What Is the Pantone Color System?

Pantone colors

Every day, more than 10 million designers and manufacturers work with pantone to select, communicate and approve color in design.

We have two color systems. What Pantone Colors Are Right For You?

Almost 5,000 colors are organized Pantone in two systems, one for printing and packaging and the other for product design.

Why? Each system is designed to present market-relevant colors. Fashion designers need more whites, blacks, and neutrals in their palette, while print and packaging designers need colors that stand out on the shelves.

The appearance of the color may change depending on the material in which it is produced. In fact, some colors cannot be achieved at all on a certain material. That is why we organize the colors in two systems, to ensure that the included colors are achievable and reproducible based on the materials used.

THE TYPES OF PANTONE GRAPHICS (For printing and packaging)

Available in the following formats:


  • Brand guidelines
  • Signaling
  • Printed materials
  • packaging
  • Web and application design

THE FASHION SYSTEM, HOME + INTERIORS (For fashion and product design)

Available in the following formats:


  • Wear
  • Soft and hard home
  • Consumer technology
  • Beauty
  • Industrial design

Why are color standards important?

The color of a brand becomes its calling card, creating associations and expectations, triggering mental images and memories. Studies show that the right color can increase brand recognition by up to 87%.

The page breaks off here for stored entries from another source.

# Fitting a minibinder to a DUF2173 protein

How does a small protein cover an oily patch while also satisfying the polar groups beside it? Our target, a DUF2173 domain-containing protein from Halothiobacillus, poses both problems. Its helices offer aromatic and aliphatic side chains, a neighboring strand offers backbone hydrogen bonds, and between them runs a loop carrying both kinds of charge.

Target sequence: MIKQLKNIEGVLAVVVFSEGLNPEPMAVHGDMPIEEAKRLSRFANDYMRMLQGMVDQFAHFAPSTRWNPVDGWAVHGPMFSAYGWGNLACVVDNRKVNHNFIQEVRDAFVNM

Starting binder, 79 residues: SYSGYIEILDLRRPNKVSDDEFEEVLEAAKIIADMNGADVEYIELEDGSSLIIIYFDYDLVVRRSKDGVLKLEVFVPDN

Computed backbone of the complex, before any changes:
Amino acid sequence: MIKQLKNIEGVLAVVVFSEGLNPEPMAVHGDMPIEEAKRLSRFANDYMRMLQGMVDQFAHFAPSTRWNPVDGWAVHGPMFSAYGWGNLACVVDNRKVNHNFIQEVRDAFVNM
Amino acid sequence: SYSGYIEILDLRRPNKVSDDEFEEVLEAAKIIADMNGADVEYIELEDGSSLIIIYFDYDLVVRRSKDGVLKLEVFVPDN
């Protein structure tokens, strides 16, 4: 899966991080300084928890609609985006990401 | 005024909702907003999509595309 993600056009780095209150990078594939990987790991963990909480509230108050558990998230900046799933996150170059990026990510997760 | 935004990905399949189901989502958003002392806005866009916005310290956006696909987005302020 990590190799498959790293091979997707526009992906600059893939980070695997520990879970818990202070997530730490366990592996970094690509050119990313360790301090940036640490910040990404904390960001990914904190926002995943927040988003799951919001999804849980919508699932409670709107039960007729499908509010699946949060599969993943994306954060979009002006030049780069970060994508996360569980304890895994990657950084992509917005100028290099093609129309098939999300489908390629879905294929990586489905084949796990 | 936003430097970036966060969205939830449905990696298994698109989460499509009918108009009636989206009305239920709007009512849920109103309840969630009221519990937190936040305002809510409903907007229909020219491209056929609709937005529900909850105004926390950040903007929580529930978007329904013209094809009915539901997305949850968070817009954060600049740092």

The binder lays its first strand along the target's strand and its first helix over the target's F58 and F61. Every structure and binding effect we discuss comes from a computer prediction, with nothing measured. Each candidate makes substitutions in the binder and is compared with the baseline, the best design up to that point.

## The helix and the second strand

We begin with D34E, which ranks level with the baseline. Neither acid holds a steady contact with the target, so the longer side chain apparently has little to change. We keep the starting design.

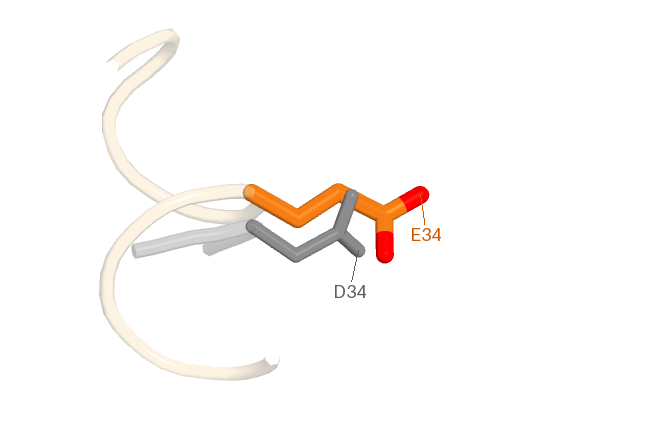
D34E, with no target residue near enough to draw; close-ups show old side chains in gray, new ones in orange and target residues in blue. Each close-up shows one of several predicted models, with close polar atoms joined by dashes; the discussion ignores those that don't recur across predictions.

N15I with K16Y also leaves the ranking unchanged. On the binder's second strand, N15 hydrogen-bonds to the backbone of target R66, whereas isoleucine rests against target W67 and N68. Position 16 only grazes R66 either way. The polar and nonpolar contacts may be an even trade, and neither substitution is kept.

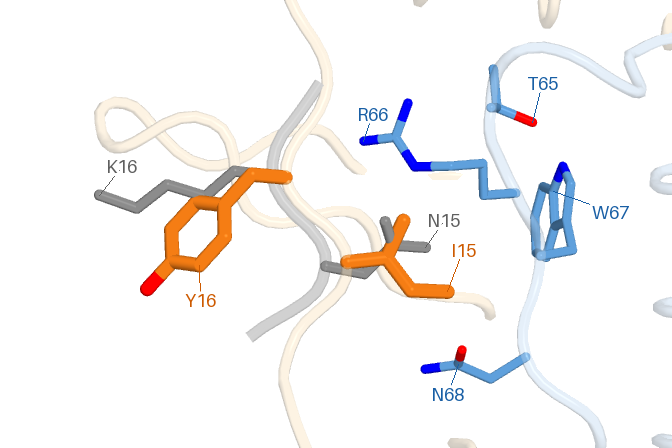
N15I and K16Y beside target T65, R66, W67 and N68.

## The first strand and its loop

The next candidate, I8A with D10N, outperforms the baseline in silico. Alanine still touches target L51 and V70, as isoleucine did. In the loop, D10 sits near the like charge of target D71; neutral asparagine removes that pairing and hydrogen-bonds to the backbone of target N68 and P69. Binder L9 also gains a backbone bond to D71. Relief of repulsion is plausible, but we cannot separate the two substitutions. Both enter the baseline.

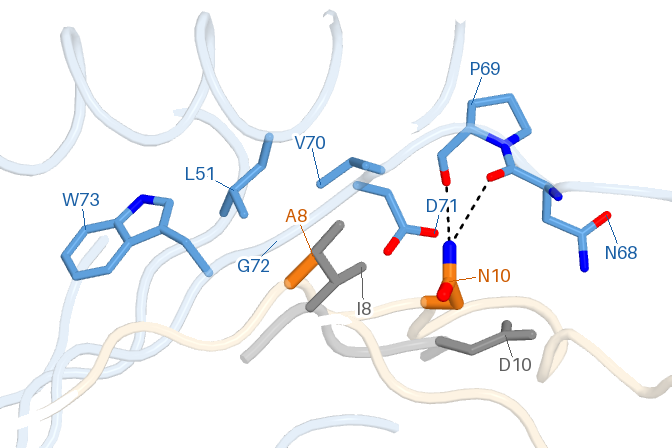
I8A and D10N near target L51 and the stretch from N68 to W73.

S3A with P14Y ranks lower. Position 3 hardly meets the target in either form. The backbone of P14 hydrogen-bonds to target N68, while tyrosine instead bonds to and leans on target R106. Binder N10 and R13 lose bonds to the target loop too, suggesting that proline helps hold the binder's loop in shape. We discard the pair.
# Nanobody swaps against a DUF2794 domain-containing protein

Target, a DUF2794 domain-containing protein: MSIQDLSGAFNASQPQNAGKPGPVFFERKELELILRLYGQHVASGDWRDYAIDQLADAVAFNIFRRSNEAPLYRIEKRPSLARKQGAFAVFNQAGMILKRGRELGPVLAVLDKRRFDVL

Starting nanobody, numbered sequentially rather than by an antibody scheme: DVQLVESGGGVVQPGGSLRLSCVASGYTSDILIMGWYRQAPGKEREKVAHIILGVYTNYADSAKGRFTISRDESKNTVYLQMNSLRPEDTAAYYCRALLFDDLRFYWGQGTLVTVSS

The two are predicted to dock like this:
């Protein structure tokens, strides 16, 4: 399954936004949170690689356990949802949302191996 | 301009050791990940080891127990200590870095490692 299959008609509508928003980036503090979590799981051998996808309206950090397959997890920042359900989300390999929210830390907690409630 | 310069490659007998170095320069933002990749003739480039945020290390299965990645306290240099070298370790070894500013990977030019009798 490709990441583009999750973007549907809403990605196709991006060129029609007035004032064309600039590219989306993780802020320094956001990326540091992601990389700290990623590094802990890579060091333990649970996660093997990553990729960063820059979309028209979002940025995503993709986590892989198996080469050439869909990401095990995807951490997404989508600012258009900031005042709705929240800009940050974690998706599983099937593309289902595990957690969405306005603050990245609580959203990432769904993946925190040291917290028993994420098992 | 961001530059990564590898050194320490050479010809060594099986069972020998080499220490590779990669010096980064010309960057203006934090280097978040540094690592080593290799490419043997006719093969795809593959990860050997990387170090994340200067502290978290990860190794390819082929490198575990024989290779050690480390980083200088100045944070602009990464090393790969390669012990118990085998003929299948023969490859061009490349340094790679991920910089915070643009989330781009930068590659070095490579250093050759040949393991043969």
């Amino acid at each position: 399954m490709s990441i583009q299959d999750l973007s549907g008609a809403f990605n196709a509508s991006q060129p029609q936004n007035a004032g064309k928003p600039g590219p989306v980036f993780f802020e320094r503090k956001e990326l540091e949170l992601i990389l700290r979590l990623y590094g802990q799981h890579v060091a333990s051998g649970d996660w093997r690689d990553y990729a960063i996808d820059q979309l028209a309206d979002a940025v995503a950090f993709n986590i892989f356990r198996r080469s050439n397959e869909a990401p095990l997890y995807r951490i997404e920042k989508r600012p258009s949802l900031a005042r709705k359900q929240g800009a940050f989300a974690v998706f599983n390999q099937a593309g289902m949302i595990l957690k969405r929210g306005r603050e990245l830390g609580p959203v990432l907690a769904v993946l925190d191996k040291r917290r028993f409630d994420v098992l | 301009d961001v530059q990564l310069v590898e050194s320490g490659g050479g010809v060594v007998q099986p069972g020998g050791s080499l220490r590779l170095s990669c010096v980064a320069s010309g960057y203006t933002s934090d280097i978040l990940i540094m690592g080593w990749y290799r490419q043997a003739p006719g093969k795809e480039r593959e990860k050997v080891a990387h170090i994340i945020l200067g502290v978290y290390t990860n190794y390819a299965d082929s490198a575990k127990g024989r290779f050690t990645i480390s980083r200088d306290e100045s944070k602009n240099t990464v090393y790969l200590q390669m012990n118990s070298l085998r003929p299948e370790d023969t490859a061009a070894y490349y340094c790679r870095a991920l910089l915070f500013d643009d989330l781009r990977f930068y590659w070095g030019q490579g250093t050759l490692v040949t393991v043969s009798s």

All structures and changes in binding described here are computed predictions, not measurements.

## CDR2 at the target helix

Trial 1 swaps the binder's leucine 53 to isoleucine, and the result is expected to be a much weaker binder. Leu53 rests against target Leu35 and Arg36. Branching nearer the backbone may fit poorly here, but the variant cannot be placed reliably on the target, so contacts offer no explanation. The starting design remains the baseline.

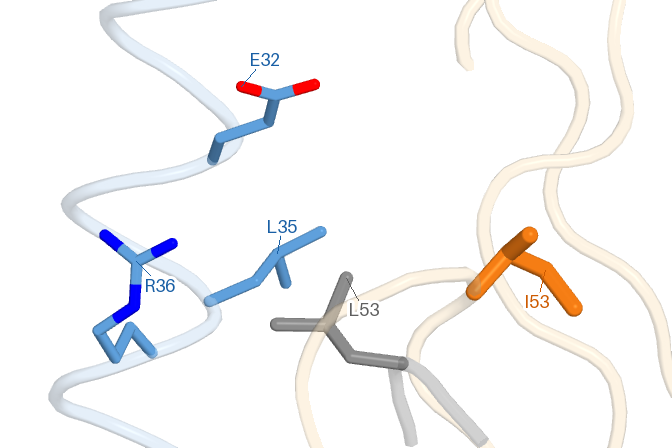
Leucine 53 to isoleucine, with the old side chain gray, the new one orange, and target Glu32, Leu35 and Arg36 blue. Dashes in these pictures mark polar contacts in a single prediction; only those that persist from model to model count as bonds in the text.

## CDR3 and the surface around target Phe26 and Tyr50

In product development, the right color is the differentiating factor that can stop someone in their tracks and grab their attention. It is also the most important design element to reflect the mood and style. The right color can sell products and ideas more effectively by 50-85%.

But choosing the right color is just the beginning. Keeping that color consistent presents multiple challenges that can be solved through Pantone Color Systems.

1 Color interpretation:

we all interpret color in slightly different ways. Even something as seemingly specific as navy blue can mean remarkably different things to different people. Using a Pantone color allows you to communicate your precise color requirements in a world-recognized language.

2 Multiple materials:

the color of your final production material can have a tremendous impact on the appearance of your color and your satisfaction with the result. Pantone’s digital tools and physical color references allow you to preview and adjust these results before production, helping you avoid additional time and expense.

3 Multiple providers:

Working with more than one vendor can mean variations in processes and equipment, leading to results that can vary significantly. Our cloud-based color tools can ensure that all of your vendors are aiming for the same goal, for consistent results across the board.

4 Multiple production runs:

its color may be consistent throughout a production run, but will it match the previous run? Or the one that follows? Color evaluation and measurement tools from Pantone and our parent company, X-Rite, make it possible to achieve consistent color from run to run, no matter when or where it occurs.